WHAT IS REQUIRED:
Every entry that follows should be repeated exactly; drop the images.

INFORMATION:
»»
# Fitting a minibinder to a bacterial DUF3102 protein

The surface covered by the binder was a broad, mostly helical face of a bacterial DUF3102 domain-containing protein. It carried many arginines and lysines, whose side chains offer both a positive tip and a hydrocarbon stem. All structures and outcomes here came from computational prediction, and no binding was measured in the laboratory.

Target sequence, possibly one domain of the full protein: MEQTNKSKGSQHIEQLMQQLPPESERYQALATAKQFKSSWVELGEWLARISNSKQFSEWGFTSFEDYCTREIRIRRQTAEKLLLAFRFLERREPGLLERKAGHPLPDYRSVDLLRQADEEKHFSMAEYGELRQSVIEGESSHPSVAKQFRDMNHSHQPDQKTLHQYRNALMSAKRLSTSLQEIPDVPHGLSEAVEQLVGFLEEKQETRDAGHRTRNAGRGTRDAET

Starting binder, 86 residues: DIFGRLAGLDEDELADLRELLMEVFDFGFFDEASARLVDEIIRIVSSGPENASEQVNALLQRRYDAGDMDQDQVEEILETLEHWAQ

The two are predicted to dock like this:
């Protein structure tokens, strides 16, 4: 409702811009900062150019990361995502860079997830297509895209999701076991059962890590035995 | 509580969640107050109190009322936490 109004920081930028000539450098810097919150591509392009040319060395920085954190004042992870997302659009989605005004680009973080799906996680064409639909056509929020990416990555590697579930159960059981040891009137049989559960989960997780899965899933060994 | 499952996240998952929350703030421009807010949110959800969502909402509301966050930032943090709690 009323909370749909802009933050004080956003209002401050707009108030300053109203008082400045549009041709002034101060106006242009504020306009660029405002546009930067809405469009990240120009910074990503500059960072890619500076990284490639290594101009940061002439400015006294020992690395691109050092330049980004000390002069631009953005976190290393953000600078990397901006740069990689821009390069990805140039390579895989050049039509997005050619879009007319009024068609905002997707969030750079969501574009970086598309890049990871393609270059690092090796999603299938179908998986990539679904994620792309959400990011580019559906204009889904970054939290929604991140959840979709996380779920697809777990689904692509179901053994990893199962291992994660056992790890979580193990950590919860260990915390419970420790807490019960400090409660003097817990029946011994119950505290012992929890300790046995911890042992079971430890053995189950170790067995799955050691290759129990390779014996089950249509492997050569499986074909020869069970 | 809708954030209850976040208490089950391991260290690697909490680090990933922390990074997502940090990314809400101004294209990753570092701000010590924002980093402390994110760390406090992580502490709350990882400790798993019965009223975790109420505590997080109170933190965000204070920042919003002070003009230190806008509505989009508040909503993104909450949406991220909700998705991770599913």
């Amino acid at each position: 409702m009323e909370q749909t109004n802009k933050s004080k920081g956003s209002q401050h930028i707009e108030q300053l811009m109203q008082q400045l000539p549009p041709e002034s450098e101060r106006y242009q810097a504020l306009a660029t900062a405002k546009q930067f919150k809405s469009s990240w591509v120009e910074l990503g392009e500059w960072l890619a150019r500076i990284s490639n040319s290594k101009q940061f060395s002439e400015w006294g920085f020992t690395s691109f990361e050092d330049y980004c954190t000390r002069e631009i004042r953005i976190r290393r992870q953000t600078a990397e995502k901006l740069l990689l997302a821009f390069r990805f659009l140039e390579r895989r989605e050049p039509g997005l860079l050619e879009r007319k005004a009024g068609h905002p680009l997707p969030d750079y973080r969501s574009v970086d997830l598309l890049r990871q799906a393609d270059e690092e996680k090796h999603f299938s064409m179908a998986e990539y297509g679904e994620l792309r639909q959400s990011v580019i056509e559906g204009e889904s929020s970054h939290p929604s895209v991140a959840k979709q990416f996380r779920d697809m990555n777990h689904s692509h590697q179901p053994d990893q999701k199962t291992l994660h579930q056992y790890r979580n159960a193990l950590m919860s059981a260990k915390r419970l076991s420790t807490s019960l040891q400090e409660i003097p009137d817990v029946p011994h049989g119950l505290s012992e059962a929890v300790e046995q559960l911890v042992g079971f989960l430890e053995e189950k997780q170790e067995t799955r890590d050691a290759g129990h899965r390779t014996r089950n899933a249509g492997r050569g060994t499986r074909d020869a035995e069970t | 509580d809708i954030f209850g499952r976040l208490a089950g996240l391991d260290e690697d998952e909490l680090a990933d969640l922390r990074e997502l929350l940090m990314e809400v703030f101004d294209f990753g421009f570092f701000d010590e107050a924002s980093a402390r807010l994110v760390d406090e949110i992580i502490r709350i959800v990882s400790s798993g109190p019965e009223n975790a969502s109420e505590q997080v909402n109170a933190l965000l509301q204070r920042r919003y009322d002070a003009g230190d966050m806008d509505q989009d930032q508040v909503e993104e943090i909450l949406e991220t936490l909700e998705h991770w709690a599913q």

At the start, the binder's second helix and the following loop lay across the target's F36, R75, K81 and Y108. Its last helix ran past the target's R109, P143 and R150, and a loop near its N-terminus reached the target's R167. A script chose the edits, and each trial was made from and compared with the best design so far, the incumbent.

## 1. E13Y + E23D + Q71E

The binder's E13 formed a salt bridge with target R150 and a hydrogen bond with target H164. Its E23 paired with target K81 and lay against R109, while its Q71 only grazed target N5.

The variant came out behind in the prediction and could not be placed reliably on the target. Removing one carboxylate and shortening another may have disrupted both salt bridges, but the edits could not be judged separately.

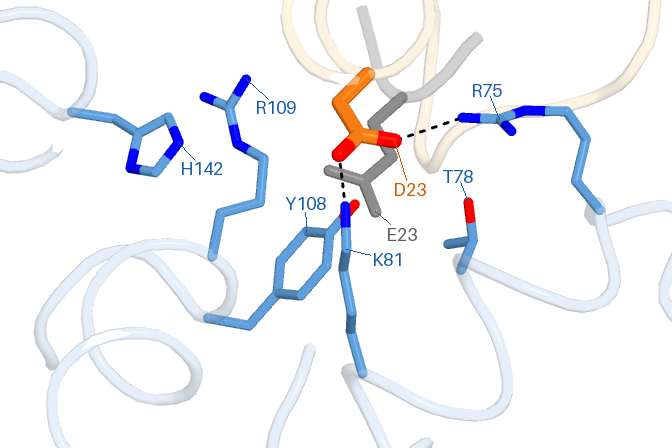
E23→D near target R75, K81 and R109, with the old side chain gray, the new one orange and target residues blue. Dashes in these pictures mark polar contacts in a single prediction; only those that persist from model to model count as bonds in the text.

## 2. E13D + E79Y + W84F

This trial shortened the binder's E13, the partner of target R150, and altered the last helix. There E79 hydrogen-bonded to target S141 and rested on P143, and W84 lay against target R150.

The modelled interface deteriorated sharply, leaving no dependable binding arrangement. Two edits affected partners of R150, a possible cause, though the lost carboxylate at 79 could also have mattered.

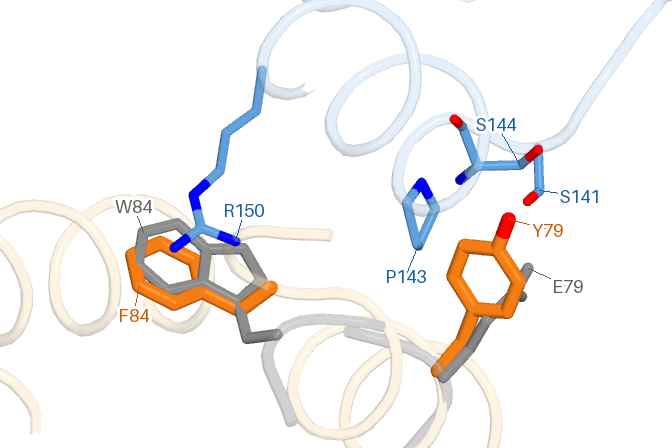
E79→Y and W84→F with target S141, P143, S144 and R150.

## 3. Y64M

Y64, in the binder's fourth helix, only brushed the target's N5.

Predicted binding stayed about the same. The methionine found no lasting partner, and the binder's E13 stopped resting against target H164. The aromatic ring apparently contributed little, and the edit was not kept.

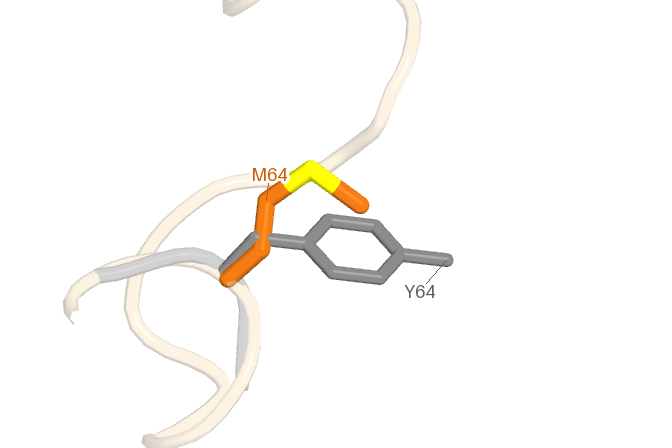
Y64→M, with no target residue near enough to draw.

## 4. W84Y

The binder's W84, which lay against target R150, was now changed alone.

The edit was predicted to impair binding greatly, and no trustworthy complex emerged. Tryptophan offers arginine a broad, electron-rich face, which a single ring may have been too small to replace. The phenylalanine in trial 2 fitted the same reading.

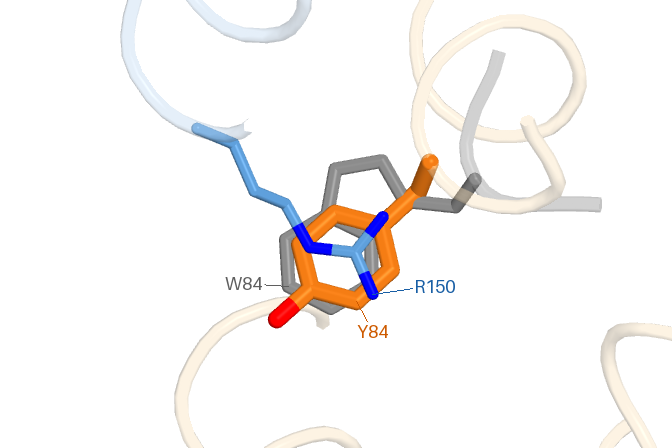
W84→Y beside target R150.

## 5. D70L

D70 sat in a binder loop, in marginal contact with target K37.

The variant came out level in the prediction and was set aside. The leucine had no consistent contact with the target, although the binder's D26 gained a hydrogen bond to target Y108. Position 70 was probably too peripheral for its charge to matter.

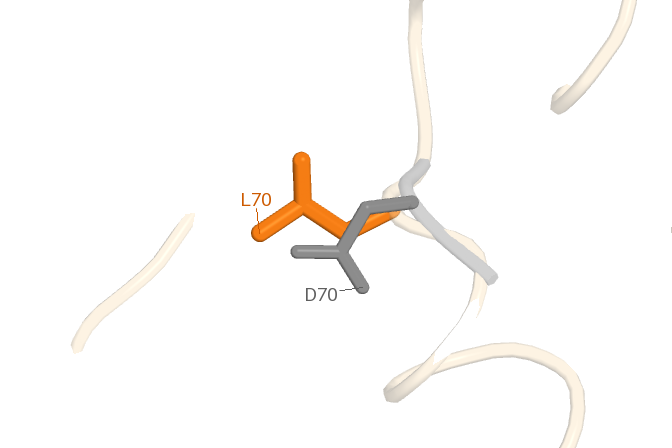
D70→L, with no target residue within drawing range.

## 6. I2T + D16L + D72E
««
WRITTEN RESPONSE:
# Fitting a minibinder to a bacterial DUF3102 protein

The surface covered by the binder was a broad, mostly helical face of a bacterial DUF3102 domain-containing protein. It carried many arginines and lysines, whose side chains offer both a positive tip and a hydrocarbon stem. All structures and outcomes here came from computational prediction, and no binding was measured in the laboratory.

Target sequence, possibly one domain of the full protein: MEQTNKSKGSQHIEQLMQQLPPESERYQALATAKQFKSSWVELGEWLARISNSKQFSEWGFTSFEDYCTREIRIRRQTAEKLLLAFRFLERREPGLLERKAGHPLPDYRSVDLLRQADEEKHFSMAEYGELRQSVIEGESSHPSVAKQFRDMNHSHQPDQKTLHQYRNALMSAKRLSTSLQEIPDVPHGLSEAVEQLVGFLEEKQETRDAGHRTRNAGRGTRDAET

Starting binder, 86 residues: DIFGRLAGLDEDELADLRELLMEVFDFGFFDEASARLVDEIIRIVSSGPENASEQVNALLQRRYDAGDMDQDQVEEILETLEHWAQ

The two are predicted to dock like this:
């Protein structure tokens, strides 16, 4: 409702811009900062150019990361995502860079997830297509895209999701076991059962890590035995 | 509580969640107050109190009322936490 109004920081930028000539450098810097919150591509392009040319060395920085954190004042992870997302659009989605005004680009973080799906996680064409639909056509929020990416990555590697579930159960059981040891009137049989559960989960997780899965899933060994 | 499952996240998952929350703030421009807010949110959800969502909402509301966050930032943090709690 009323909370749909802009933050004080956003209002401050707009108030300053109203008082400045549009041709002034101060106006242009504020306009660029405002546009930067809405469009990240120009910074990503500059960072890619500076990284490639290594101009940061002439400015006294020992690395691109050092330049980004000390002069631009953005976190290393953000600078990397901006740069990689821009390069990805140039390579895989050049039509997005050619879009007319009024068609905002997707969030750079969501574009970086598309890049990871393609270059690092090796999603299938179908998986990539679904994620792309959400990011580019559906204009889904970054939290929604991140959840979709996380779920697809777990689904692509179901053994990893199962291992994660056992790890979580193990950590919860260990915390419970420790807490019960400090409660003097817990029946011994119950505290012992929890300790046995911890042992079971430890053995189950170790067995799955050691290759129990390779014996089950249509492997050569499986074909020869069970 | 809708954030209850976040208490089950391991260290690697909490680090990933922390990074997502940090990314809400101004294209990753570092701000010590924002980093402390994110760390406090992580502490709350990882400790798993019965009223975790109420505590997080109170933190965000204070920042919003002070003009230190806008509505989009508040909503993104909450949406991220909700998705991770599913």
């Amino acid at each position: 409702m009323e909370q749909t109004n802009k933050s004080k920081g956003s209002q401050h930028i707009e108030q300053l811009m109203q008082q400045l000539p549009p041709e002034s450098e101060r106006y242009q810097a504020l306009a660029t900062a405002k546009q930067f919150k809405s469009s990240w591509v120009e910074l990503g392009e500059w960072l890619a150019r500076i990284s490639n040319s290594k101009q940061f060395s002439e400015w006294g920085f020992t690395s691109f990361e050092d330049y980004c954190t000390r002069e631009i004042r953005i976190r290393r992870q953000t600078a990397e995502k901006l740069l990689l997302a821009f390069r990805f659009l140039e390579r895989r989605e050049p039509g997005l860079l050619e879009r007319k005004a009024g068609h905002p680009l997707p969030d750079y973080r969501s574009v970086d997830l598309l890049r990871q799906a393609d270059e690092e996680k090796h999603f299938s064409m179908a998986e990539y297509g679904e994620l792309r639909q959400s990011v580019i056509e559906g204009e889904s929020s970054h939290p929604s895209v991140a959840k979709q990416f996380r779920d697809m990555n777990h689904s692509h590697q179901p053994d990893q999701k199962t291992l994660h579930q056992y790890r979580n159960a193990l950590m919860s059981a260990k915390r419970l076991s420790t807490s019960l040891q400090e409660i003097p009137d817990v029946p011994h049989g119950l505290s012992e059962a929890v300790e046995q559960l911890v042992g079971f989960l430890e053995e189950k997780q170790e067995t799955r890590d050691a290759g129990h899965r390779t014996r089950n899933a249509g492997r050569g060994t499986r074909d020869a035995e069970t | 509580d809708i954030f209850g499952r976040l208490a089950g996240l391991d260290e690697d998952e909490l680090a990933d969640l922390r990074e997502l929350l940090m990314e809400v703030f101004d294209f990753g421009f570092f701000d010590e107050a924002s980093a402390r807010l994110v760390d406090e949110i992580i502490r709350i959800v990882s400790s798993g109190p019965e009223n975790a969502s109420e505590q997080v909402n109170a933190l965000l509301q204070r920042r919003y009322d002070a003009g230190d966050m806008d509505q989009d930032q508040v909503e993104e943090i909450l949406e991220t936490l909700e998705h991770w709690a599913q």

At the start, the binder's second helix and the following loop lay across the target's F36, R75, K81 and Y108. Its last helix ran past the target's R109, P143 and R150, and a loop near its N-terminus reached the target's R167. A script chose the edits, and each trial was made from and compared with the best design so far, the incumbent.

## 1. E13Y + E23D + Q71E

The binder's E13 formed a salt bridge with target R150 and a hydrogen bond with target H164. Its E23 paired with target K81 and lay against R109, while its Q71 only grazed target N5.

The variant came out behind in the prediction and could not be placed reliably on the target. Removing one carboxylate and shortening another may have disrupted both salt bridges, but the edits could not be judged separately.

E23→D near target R75, K81 and R109, with the old side chain gray, the new one orange and target residues blue. Dashes in these pictures mark polar contacts in a single prediction; only those that persist from model to model count as bonds in the text.

## 2. E13D + E79Y + W84F

This trial shortened the binder's E13, the partner of target R150, and altered the last helix. There E79 hydrogen-bonded to target S141 and rested on P143, and W84 lay against target R150.

The modelled interface deteriorated sharply, leaving no dependable binding arrangement. Two edits affected partners of R150, a possible cause, though the lost carboxylate at 79 could also have mattered.

E79→Y and W84→F with target S141, P143, S144 and R150.

## 3. Y64M

Y64, in the binder's fourth helix, only brushed the target's N5.

Predicted binding stayed about the same. The methionine found no lasting partner, and the binder's E13 stopped resting against target H164. The aromatic ring apparently contributed little, and the edit was not kept.

Y64→M, with no target residue near enough to draw.

## 4. W84Y

The binder's W84, which lay against target R150, was now changed alone.

The edit was predicted to impair binding greatly, and no trustworthy complex emerged. Tryptophan offers arginine a broad, electron-rich face, which a single ring may have been too small to replace. The phenylalanine in trial 2 fitted the same reading.

W84→Y beside target R150.

## 5. D70L

D70 sat in a binder loop, in marginal contact with target K37.

The variant came out level in the prediction and was set aside. The leucine had no consistent contact with the target, although the binder's D26 gained a hydrogen bond to target Y108. Position 70 was probably too peripheral for its charge to matter.

D70→L, with no target residue within drawing range.

## 6. I2T + D16L + D72E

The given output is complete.